Q: What happens when there’s universal wireline connection?
Eszter: As the tech changes, the skill sets change. The privileged stay ahead, according to my 8 years of studies.
Q: What skills should we be teaching?
A: Complicated. Crucial issue: The evaluation of the credibility of sources. There’s an extreme amount of trust in search engines. That’s one place we need to do more work. And librarians are highly relevant here.
Q: How do people use the Net to learn informally, e.g., WebMD?
Eszter: There are lots of ways and types to do this. But, first you need to know what’s on the Web. You need good search skills, good credibility-evaluation skills.

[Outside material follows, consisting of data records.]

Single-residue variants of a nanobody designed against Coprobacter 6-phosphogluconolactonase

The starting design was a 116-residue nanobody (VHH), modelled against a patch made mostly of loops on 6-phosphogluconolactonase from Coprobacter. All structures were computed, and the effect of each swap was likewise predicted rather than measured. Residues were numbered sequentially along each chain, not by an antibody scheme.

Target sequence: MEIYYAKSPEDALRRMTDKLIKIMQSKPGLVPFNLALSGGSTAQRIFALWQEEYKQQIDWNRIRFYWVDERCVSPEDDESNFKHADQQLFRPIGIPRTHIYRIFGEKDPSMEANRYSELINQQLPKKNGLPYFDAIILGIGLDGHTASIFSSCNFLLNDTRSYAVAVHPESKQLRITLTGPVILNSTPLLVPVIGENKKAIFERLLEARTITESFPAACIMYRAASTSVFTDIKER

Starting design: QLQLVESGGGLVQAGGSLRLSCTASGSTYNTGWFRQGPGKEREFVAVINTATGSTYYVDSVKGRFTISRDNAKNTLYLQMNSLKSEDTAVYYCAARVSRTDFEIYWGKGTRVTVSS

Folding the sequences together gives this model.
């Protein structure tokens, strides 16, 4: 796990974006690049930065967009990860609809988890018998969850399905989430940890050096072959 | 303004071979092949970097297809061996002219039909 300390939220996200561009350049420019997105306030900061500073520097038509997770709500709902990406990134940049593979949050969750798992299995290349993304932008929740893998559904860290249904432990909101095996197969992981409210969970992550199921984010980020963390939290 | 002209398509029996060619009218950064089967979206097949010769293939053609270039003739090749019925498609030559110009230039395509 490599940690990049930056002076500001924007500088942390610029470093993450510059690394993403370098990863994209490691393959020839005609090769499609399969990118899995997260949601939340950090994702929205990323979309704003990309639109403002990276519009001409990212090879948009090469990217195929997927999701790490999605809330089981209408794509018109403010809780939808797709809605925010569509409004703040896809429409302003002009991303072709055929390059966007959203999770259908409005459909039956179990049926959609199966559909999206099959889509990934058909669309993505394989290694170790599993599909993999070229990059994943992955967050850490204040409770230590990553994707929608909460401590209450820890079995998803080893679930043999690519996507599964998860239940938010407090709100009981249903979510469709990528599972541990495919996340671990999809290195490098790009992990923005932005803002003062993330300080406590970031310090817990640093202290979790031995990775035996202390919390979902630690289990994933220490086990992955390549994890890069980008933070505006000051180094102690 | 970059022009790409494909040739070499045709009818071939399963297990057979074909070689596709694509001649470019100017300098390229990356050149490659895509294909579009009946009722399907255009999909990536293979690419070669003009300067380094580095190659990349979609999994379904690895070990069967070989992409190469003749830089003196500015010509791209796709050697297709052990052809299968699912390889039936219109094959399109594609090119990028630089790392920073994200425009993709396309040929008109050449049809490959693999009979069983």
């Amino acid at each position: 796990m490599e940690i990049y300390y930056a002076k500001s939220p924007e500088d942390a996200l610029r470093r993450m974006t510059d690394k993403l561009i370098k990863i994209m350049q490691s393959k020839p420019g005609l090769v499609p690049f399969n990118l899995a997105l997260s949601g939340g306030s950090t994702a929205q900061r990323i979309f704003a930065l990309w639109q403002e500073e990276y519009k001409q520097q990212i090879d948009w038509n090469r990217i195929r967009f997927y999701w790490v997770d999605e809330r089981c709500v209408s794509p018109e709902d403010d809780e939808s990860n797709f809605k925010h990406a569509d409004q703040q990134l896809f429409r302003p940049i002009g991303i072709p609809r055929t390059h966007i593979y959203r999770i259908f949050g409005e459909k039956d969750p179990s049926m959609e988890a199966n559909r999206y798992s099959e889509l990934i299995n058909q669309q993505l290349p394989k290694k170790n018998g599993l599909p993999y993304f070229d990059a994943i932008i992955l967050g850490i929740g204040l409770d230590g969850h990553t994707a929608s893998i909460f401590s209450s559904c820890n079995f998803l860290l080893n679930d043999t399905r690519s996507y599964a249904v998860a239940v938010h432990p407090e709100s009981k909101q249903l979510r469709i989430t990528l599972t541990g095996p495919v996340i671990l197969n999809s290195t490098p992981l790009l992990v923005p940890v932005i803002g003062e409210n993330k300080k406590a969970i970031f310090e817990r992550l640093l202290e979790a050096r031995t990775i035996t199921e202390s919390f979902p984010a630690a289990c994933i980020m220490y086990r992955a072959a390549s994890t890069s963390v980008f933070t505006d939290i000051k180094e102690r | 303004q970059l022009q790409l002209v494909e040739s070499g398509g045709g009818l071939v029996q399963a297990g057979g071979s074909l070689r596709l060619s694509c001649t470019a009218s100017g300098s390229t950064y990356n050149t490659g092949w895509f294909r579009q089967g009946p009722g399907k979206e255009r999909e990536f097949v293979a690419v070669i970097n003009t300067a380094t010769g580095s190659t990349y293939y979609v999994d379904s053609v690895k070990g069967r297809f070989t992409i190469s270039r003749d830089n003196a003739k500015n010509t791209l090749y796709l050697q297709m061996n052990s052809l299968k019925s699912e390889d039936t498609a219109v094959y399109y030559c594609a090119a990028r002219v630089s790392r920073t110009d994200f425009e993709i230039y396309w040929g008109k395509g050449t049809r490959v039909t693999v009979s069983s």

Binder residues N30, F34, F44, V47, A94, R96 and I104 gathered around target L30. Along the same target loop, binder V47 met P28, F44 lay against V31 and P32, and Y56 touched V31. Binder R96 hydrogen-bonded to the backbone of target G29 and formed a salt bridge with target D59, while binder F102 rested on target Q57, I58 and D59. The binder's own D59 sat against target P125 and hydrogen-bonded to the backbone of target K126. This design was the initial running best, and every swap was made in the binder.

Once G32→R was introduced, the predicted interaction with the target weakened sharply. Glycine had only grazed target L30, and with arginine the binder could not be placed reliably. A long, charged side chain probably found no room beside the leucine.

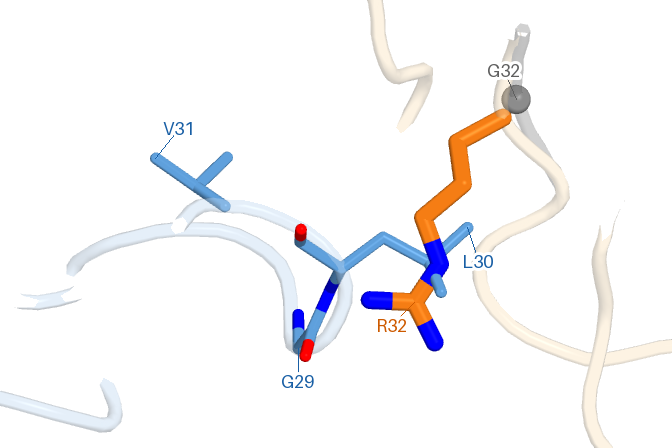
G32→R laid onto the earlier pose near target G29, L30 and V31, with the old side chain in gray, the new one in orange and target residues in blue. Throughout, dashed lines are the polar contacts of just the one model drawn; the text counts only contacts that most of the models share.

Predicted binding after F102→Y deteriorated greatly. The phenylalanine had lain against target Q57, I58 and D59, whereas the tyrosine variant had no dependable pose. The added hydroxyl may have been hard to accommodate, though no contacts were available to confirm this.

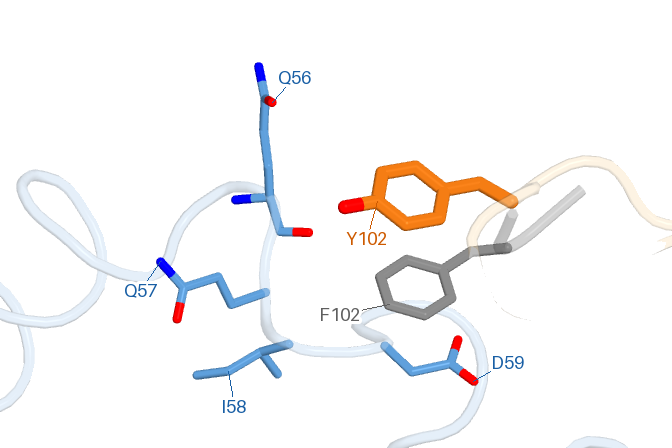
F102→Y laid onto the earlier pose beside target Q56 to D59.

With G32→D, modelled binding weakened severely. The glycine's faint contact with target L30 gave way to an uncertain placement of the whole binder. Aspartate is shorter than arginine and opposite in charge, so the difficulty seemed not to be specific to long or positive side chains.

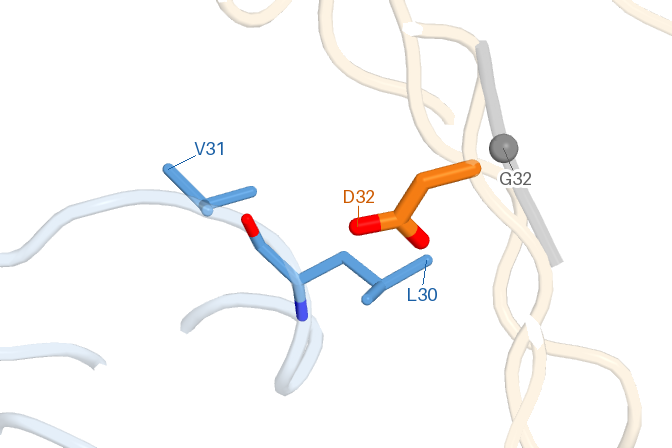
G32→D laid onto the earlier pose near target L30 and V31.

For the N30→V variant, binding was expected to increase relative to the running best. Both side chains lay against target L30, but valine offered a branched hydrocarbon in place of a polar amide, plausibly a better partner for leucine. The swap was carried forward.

Cliff Lampe talks about how Mich State U students use Facebook. He presents a study just completed yesterday, so the data isn’t yet perfect. 97% of his sample are FB users (although Cliff expresses some discomfort with this number). Mean average of 441 friends; median = 381. Ninety percent of these they consider to be “actual” friends. 73% only accept friend requests from people they know in real life. Most spend just a little time (under 30mins) at FB per day. About half lets their friends (but not everyone in their network) to see everything in their profile. Almost everyone puts a photo of themselves up. Vast majority have a photo album. About a third think their parents are looking at their page. Overall they think they’re posting for their college and high school friends.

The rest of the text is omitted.